Oh well, back to my day job (whatever that is)…

This 2006 oeuvre by Matthew Thomas Farrell in three PDF parts (1, 2 , and 3) seems destined for the Big Fat List of Voynich books/screenplays. Lots of mysterious international dealers in information, Referees, odd (code) names, odd conspiracies, a little bit of Area 51, you get the idea. It’s a bit hard to describe (and, frankly, to read): but maybe that’s the whole point.

*sigh* I think I’d better sit down and update the List soon, it’s starting to get out of control…

Today’s addition to The Big Fat List is “L’UOMO NELLA LUCE” by Walter Martinelli (2007), published on-demand by Lulu. Though I’m not quite sure whether bundling the Voynich Manuscript in with the Templars, the Masons, the Pyramids, Hitler, JFK, Christopher Columbus and the Bermuda Triangle is a brilliantly sensible idea: it sounds more like a kind of obsessive trainspotter take on conspiracies (why include one when you can include them all?)… but maybe they are all out to get us, so who knows? 346 pages, 6″ x 9″, $22.96.

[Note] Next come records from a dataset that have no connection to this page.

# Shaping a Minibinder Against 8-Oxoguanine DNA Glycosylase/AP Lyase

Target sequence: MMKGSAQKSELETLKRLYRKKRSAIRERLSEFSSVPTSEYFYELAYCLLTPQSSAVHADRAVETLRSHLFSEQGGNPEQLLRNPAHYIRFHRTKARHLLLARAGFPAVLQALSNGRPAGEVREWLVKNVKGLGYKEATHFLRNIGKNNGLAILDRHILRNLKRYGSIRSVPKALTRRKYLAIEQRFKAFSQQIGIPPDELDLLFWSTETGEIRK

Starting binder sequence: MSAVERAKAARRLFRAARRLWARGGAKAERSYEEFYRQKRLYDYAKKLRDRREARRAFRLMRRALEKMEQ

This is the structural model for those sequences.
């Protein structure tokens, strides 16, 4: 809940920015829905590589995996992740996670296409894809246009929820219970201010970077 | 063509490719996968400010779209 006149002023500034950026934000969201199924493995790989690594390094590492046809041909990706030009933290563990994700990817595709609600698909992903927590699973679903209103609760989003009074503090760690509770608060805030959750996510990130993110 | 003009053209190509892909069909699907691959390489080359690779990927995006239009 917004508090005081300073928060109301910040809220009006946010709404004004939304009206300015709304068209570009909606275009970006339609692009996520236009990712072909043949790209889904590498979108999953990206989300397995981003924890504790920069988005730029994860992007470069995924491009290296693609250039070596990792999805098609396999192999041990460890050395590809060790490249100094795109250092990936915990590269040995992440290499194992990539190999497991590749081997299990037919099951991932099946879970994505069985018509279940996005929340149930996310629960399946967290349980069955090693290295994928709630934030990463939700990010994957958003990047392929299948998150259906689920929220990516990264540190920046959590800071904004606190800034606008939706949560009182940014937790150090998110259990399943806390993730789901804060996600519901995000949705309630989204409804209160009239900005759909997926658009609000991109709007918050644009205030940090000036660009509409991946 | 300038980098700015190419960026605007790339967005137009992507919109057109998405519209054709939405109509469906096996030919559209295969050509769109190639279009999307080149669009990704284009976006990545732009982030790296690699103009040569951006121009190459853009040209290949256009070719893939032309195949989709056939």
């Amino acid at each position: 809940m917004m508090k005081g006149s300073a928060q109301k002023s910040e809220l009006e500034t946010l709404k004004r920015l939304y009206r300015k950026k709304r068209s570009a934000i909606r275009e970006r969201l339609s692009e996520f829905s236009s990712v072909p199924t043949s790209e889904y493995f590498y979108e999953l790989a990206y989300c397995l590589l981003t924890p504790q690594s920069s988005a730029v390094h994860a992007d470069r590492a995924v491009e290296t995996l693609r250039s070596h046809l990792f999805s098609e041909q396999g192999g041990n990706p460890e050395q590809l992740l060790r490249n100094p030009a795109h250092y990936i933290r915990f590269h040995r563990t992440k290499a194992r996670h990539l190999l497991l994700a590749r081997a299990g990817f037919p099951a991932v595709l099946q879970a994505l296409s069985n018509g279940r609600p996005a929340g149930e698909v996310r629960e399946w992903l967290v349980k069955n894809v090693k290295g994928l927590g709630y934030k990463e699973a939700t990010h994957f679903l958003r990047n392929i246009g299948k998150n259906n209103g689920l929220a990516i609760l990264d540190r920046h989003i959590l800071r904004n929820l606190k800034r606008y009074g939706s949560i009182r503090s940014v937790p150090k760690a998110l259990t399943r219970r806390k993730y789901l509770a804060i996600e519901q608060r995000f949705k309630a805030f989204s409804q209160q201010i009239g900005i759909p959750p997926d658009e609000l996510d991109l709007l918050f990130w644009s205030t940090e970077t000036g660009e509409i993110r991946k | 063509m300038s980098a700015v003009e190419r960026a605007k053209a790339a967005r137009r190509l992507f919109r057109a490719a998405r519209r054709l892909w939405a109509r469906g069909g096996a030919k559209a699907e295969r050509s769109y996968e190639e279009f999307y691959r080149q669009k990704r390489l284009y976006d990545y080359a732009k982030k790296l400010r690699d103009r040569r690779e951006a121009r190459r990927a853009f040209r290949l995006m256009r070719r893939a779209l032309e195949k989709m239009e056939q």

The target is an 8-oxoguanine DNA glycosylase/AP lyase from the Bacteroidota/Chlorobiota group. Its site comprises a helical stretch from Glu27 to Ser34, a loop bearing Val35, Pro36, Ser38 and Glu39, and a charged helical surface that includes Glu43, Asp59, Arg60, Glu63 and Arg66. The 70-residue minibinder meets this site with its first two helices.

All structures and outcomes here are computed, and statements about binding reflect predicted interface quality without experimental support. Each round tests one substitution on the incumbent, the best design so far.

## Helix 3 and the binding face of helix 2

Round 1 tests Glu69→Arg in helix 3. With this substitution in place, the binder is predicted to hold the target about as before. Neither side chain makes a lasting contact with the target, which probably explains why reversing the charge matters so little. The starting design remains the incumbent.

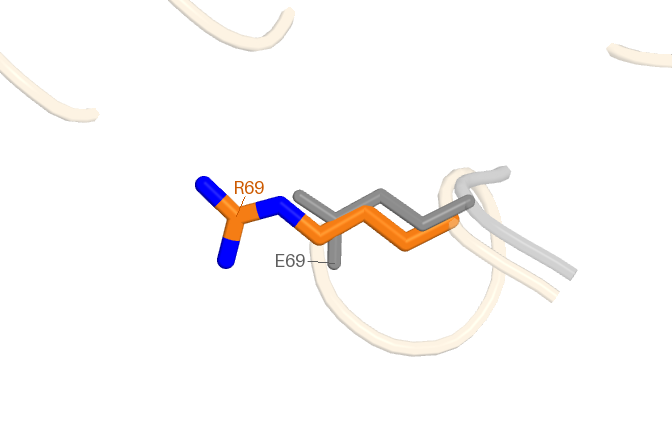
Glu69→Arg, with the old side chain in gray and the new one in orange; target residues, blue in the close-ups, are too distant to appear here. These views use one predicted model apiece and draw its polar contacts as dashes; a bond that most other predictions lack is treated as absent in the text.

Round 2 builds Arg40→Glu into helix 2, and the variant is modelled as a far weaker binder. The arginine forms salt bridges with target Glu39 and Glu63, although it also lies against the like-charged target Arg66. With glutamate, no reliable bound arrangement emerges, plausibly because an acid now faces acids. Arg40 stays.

However, you can buy the ebook version of it for a measly $4.66. Which is nice.

Another Voynich-inspired (I’m yet sure whether or not “Voynich-themed” might be putting it a bit strongly) novel to add to the ever-fattening Big Fat List. Australian writer Matt Rubinstein‘s novel was called “A Little Rain on Thursday” (the picture is from f75r) when it was published last June in Oz by Text Publishing: it appeared here last July (published by Quercus) under the title “Vellum“. Amazon Marketplace has copies for £1.98 + £2.75 UK p&p: I’ve ordered one & will post a review here ASAP. It doesn’t appear to have any evil Jesuit priests in it, which has to be A Very Good Thing Indeed.

What’s sort of appealing (well – to me, at least) is the way he casually slips the words “marginalia” and “forensic” into the cover blurb. However, this may well be a weakness, given that to keep him fed and watered in writerland, his book has to sell to a large number of non-Voynicheros, to whom such things are usually fairly alien (even if they do watch CSI).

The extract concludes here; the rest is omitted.